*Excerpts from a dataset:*
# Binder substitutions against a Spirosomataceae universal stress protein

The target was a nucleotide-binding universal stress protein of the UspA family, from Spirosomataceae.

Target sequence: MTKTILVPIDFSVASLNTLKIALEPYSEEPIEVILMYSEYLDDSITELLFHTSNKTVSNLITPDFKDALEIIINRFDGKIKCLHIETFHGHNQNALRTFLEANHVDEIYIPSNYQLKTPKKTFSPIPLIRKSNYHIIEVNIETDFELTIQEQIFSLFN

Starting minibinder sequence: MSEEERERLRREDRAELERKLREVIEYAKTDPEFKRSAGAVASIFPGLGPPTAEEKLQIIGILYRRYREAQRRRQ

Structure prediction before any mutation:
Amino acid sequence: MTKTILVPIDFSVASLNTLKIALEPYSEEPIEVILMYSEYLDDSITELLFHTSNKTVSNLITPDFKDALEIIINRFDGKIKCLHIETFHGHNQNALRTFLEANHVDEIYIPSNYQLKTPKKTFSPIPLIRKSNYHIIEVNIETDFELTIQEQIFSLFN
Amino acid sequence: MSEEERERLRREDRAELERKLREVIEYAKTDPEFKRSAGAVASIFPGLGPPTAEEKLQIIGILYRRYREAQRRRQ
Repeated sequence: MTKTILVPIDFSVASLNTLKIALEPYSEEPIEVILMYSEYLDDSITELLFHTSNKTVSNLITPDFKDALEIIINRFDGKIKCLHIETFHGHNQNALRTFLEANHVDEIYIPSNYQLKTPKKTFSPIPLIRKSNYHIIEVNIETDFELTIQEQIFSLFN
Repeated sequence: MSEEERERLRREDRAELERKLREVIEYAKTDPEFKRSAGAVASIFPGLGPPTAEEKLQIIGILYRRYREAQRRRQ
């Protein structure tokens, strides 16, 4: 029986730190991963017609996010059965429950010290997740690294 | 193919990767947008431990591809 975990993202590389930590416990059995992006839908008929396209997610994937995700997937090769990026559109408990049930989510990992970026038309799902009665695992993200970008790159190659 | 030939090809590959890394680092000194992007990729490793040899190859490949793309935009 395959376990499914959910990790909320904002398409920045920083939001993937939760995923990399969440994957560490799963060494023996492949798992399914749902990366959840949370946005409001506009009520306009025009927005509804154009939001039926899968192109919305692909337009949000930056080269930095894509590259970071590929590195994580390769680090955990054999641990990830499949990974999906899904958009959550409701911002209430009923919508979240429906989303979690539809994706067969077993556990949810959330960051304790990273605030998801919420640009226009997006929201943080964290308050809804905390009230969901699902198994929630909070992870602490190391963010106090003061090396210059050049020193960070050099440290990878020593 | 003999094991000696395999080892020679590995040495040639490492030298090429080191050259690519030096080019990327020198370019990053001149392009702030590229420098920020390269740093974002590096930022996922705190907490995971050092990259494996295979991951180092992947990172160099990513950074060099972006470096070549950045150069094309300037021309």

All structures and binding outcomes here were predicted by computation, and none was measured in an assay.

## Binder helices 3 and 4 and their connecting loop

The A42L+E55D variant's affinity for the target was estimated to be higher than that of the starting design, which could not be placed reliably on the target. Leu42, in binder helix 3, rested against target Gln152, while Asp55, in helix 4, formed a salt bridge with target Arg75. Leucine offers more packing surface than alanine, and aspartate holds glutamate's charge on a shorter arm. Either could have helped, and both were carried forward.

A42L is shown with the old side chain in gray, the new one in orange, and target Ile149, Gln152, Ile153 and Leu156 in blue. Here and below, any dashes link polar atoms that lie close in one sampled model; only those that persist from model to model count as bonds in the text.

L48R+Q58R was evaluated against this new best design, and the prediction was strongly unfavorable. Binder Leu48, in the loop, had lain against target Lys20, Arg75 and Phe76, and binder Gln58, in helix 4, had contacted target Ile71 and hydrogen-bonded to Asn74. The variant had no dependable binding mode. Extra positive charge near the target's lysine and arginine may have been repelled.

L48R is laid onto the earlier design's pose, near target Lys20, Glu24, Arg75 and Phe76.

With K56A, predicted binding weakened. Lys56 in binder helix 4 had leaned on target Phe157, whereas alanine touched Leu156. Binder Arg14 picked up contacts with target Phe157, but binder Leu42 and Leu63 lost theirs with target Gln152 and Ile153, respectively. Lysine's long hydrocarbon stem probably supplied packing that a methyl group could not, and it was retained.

*Task requirements:* Going through the entries above, count each line that has the word "stress" and report only the count.

*Answer for the task:* 2